An Associated Press reporter who went to the Tehran office of the 15 Khordad Foundation, which has put up millions for Rushdie’s bounty, found it closed on Friday night during the Iranian weekend. No one answered the phone number.

In 2012, Rushdie published a memoir about life under the fatwa titled Joseph Antonwhich was the pseudonym he used when he was in hiding.

FOLLOW | In 2012, Rushdie spoke to the CBC about his life in hiding:

Acclaimed author Joseph Anton revisits his decade in hiding under threat of death from religious extremists in his new memoir.

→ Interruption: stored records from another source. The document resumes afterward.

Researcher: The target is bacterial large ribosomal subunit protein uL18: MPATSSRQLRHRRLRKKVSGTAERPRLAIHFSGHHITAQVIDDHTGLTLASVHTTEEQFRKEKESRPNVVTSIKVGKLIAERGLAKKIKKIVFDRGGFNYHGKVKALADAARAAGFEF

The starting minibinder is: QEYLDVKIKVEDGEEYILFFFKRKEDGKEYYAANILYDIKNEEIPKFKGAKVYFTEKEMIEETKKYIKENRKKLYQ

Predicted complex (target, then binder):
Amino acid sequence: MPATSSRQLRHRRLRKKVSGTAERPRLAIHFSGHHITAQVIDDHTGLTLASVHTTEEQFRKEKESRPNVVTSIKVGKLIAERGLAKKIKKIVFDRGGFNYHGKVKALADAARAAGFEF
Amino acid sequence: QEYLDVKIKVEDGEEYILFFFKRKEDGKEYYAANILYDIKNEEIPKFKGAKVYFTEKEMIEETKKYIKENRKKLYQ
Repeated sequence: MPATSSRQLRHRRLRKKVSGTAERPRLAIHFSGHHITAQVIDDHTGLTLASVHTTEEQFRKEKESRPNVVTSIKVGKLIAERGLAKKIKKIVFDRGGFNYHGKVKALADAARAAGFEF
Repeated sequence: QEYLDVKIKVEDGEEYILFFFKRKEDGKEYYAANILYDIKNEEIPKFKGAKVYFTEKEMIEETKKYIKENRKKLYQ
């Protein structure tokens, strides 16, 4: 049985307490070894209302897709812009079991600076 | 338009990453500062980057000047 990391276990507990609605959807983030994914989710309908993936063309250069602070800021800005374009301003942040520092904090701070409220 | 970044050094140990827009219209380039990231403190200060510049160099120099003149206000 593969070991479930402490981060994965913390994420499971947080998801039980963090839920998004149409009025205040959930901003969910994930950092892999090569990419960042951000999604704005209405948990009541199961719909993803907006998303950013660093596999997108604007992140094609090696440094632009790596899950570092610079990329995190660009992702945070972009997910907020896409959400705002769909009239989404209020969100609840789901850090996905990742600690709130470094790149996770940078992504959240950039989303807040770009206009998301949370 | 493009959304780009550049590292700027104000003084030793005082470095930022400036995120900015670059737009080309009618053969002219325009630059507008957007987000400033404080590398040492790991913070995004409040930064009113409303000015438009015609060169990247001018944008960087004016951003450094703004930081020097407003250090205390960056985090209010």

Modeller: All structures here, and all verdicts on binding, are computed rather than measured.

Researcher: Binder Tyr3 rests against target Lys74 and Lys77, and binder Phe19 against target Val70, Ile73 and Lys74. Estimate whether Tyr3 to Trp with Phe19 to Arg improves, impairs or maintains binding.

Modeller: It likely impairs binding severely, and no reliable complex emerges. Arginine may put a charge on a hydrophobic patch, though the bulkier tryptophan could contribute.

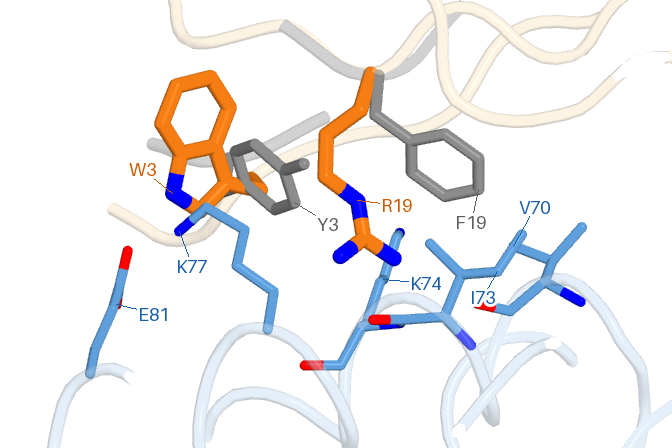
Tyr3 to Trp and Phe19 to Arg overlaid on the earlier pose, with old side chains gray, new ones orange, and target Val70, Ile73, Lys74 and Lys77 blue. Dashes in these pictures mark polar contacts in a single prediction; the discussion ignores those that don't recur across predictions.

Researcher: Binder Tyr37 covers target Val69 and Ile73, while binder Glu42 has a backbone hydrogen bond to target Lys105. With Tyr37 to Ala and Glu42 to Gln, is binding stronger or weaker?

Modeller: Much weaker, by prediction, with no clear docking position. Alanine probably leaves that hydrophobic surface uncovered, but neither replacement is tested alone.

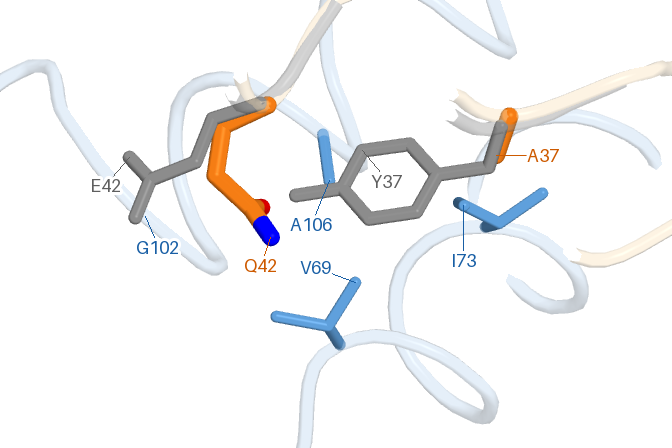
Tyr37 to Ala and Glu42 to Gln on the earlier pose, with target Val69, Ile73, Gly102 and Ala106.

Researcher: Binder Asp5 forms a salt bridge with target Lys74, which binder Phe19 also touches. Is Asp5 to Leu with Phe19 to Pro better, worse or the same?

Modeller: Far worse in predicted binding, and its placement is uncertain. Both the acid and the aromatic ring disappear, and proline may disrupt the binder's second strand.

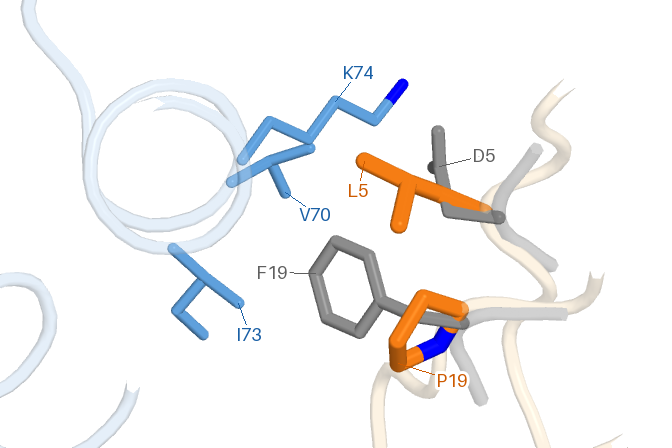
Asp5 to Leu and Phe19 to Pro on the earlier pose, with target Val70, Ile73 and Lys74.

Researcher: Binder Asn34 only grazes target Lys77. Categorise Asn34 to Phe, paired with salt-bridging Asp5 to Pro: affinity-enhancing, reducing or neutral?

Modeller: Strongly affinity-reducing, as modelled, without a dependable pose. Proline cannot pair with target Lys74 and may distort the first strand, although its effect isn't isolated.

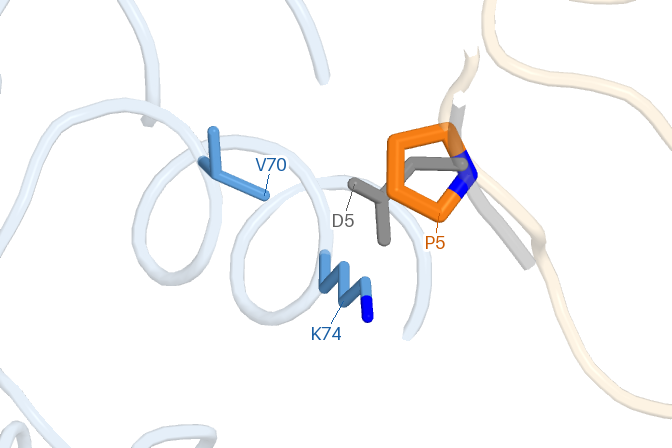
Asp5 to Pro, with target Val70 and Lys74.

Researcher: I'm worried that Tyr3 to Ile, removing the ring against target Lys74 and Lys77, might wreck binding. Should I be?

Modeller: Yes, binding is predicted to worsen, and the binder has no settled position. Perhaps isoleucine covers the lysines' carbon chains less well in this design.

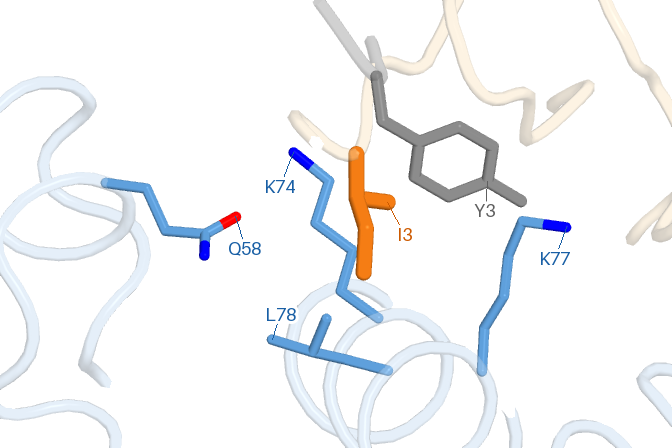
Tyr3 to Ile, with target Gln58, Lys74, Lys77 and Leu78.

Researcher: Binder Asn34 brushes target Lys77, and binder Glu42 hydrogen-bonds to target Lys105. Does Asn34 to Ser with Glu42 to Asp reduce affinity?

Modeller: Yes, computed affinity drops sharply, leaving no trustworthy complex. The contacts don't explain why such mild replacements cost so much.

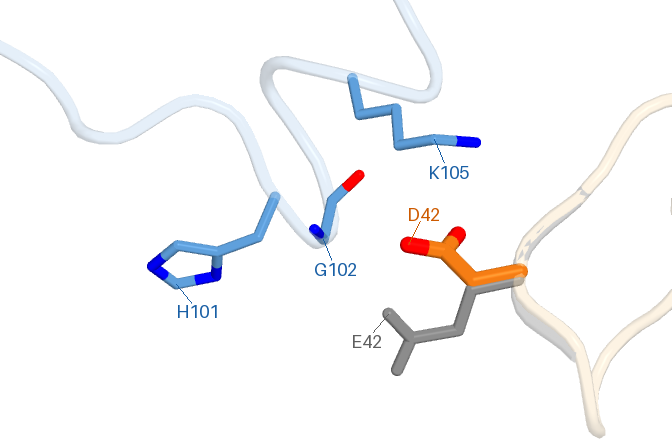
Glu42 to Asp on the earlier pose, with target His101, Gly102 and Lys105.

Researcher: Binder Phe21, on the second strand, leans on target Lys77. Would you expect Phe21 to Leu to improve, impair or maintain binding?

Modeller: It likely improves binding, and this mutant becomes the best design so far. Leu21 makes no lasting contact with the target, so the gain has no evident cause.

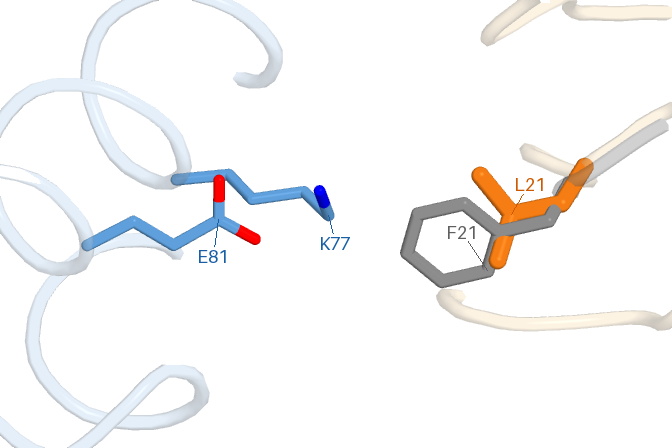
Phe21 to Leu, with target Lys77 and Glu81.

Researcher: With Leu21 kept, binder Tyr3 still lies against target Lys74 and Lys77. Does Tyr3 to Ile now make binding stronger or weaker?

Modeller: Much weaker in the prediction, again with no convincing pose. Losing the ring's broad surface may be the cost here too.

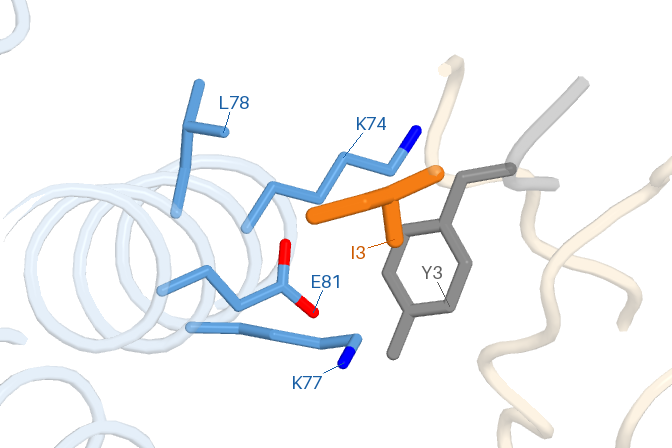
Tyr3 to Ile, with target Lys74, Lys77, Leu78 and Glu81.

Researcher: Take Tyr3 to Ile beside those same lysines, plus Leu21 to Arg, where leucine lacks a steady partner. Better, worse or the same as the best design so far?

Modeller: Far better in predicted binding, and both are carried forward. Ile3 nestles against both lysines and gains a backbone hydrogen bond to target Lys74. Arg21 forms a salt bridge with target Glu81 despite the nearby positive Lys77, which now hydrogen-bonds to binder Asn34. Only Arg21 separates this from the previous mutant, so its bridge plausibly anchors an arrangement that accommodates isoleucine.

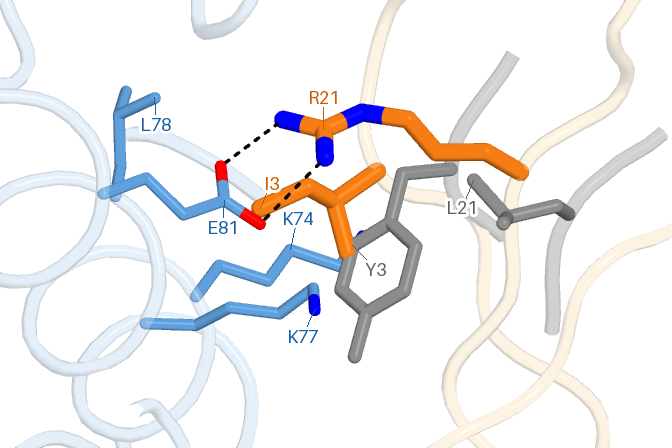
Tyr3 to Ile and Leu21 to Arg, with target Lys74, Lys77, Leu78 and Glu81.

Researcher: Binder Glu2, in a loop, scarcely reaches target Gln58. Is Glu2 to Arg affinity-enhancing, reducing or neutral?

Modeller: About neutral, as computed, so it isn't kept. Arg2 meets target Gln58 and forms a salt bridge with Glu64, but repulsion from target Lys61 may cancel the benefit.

Although the author made his mark with his 1981 Booker Prize-winning novel Midnight’s Childrenhis name became known all over the world after that The Satanic Verses.

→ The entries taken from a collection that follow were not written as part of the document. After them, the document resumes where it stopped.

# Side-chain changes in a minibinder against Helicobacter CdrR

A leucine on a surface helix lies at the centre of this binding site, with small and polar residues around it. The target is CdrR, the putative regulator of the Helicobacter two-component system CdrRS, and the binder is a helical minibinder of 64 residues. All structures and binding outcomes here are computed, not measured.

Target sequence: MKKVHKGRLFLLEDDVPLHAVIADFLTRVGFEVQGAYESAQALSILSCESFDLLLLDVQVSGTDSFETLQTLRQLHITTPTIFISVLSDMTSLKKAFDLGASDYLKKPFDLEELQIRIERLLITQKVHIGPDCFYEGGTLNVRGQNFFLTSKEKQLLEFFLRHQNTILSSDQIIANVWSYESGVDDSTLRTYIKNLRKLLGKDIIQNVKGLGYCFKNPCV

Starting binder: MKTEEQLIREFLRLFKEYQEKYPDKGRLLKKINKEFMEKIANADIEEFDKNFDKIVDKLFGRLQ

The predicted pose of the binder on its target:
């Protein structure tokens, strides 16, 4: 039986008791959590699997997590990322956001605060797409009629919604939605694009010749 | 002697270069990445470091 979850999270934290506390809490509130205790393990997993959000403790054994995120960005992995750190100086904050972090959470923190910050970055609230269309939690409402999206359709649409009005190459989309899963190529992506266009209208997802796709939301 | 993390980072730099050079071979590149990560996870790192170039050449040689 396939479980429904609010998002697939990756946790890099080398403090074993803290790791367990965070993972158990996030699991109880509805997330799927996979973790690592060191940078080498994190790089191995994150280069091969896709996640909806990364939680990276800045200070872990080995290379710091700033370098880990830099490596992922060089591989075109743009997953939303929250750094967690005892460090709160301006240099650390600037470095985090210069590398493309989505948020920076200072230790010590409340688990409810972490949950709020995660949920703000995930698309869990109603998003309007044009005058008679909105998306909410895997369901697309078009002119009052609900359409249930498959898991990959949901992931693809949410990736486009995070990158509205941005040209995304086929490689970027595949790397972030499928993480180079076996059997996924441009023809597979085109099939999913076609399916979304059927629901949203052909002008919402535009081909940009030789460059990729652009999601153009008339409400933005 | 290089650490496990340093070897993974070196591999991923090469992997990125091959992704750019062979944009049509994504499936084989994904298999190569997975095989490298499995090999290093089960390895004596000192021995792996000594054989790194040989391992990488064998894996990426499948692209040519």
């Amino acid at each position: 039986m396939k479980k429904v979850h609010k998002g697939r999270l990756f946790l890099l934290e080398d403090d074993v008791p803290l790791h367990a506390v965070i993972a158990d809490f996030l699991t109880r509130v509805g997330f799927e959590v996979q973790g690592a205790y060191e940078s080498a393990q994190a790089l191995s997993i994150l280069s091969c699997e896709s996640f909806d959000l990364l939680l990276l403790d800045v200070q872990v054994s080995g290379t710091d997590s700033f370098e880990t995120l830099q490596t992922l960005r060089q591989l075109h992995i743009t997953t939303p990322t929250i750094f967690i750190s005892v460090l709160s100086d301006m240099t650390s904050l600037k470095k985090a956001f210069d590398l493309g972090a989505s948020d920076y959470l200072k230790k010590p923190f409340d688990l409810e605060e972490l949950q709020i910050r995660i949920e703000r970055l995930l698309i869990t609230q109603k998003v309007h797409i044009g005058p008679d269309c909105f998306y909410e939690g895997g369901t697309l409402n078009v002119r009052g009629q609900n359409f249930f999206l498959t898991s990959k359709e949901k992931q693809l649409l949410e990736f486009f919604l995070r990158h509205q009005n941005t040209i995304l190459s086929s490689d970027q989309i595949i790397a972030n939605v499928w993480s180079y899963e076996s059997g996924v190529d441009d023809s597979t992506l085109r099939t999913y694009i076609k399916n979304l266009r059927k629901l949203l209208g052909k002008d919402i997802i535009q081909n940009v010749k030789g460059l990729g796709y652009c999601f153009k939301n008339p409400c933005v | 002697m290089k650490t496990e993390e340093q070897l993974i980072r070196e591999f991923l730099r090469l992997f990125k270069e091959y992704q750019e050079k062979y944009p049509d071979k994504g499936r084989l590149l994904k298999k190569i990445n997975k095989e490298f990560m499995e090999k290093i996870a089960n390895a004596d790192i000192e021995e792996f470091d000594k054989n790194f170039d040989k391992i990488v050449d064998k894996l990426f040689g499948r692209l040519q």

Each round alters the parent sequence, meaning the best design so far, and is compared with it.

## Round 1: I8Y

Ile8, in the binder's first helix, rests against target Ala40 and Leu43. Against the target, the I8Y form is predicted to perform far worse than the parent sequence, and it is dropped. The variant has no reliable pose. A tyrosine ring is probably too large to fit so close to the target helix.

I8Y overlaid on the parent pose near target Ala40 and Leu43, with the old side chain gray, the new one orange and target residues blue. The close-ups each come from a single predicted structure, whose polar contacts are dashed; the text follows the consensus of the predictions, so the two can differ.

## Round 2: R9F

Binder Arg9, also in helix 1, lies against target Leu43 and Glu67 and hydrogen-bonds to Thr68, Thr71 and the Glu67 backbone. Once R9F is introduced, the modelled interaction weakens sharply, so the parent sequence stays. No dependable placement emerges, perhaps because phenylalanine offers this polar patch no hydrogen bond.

Widely regarded as one of Britain’s greatest living writers, Rushdie was knighted by Queen Elizabeth in 2008 and earlier this year was made a Companion of the Honorable, a royal honor for people who have made a significant contribution to the arts. , science or public life.

British Prime Minister Boris Johnson said on Twitter that he was “horrified” that Rushdie had been stabbed “while exercising a right we should never stop defending.”

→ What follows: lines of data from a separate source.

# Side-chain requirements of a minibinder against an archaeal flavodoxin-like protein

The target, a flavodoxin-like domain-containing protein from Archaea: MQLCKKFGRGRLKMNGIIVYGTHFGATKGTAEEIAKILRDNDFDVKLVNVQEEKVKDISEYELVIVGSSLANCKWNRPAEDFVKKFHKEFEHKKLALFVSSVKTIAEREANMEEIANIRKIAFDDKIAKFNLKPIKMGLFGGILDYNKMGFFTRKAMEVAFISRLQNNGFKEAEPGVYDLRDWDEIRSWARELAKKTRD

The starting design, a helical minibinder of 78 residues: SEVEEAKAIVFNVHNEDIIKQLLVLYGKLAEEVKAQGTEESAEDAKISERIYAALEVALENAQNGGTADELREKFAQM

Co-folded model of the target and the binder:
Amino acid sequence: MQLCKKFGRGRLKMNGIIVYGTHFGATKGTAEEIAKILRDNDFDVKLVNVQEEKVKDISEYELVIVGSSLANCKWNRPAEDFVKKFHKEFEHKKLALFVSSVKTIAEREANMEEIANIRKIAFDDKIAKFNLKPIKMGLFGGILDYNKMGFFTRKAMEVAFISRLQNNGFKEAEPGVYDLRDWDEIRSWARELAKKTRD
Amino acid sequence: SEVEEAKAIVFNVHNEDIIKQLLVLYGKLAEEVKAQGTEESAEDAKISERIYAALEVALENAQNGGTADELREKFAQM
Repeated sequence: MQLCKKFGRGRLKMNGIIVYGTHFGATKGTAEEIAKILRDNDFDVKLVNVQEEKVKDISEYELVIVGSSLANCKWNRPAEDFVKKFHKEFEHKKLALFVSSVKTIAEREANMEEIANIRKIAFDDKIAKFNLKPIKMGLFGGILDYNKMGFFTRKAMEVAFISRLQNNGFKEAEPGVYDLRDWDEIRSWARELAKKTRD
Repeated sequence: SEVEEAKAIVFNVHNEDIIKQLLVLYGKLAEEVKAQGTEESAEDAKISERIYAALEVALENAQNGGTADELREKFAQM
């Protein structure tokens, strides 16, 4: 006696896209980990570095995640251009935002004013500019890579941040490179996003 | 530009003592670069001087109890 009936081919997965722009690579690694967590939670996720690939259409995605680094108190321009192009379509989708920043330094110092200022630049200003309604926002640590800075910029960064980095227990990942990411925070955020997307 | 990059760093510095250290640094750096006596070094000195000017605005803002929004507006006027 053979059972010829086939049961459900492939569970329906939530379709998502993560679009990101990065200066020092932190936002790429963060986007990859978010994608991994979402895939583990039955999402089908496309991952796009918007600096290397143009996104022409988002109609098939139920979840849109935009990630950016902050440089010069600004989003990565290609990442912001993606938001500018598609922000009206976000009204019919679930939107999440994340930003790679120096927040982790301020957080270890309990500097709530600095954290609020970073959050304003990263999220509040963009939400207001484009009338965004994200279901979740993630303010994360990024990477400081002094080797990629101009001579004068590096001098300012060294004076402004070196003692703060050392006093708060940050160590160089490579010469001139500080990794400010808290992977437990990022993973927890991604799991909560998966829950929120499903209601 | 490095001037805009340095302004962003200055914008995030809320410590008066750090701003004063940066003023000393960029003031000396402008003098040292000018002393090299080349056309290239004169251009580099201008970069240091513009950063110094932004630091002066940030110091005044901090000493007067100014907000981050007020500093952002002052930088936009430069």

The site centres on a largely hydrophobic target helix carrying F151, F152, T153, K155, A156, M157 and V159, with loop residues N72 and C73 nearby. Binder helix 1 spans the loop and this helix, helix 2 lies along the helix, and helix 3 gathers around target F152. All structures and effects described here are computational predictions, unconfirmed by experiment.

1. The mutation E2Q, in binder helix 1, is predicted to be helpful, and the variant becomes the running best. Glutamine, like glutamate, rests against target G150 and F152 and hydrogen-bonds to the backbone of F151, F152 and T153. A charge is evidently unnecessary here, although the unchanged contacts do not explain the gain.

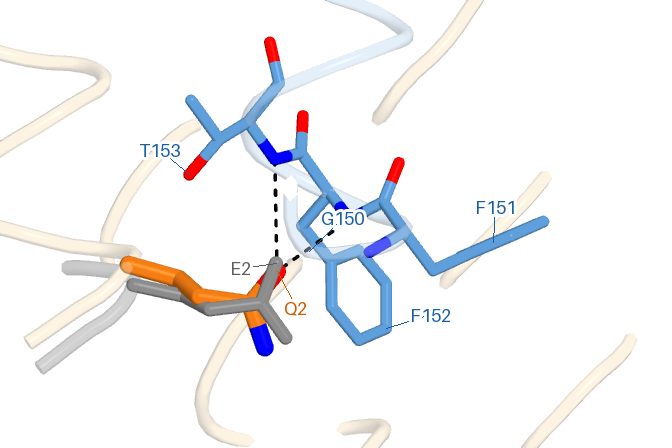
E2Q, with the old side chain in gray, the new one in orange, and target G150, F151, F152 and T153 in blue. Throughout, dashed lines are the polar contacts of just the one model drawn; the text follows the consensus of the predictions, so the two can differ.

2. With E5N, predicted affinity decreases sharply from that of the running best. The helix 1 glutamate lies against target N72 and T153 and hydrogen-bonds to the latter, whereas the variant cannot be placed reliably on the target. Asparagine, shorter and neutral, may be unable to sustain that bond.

Chautauqua Institution, about 90 kilometers southwest of Buffalo in a rural corner of New York, has served for more than a century as a place of reflection and spiritual guidance. Visitors do not go through metal detectors or go through bag checks.

The Chautauqua Center is known for its summer lecture series, where Rushdie has previously spoken.

At the evening vigil, several hundred residents and visitors gathered for prayer, music and a long moment of silence.

“Hate can’t win,” shouted one man.


#Salman #Rushdie #ventilator #violent #attack #lecture #stage #CBC #News

Leave a Comment

Your email address will not be published.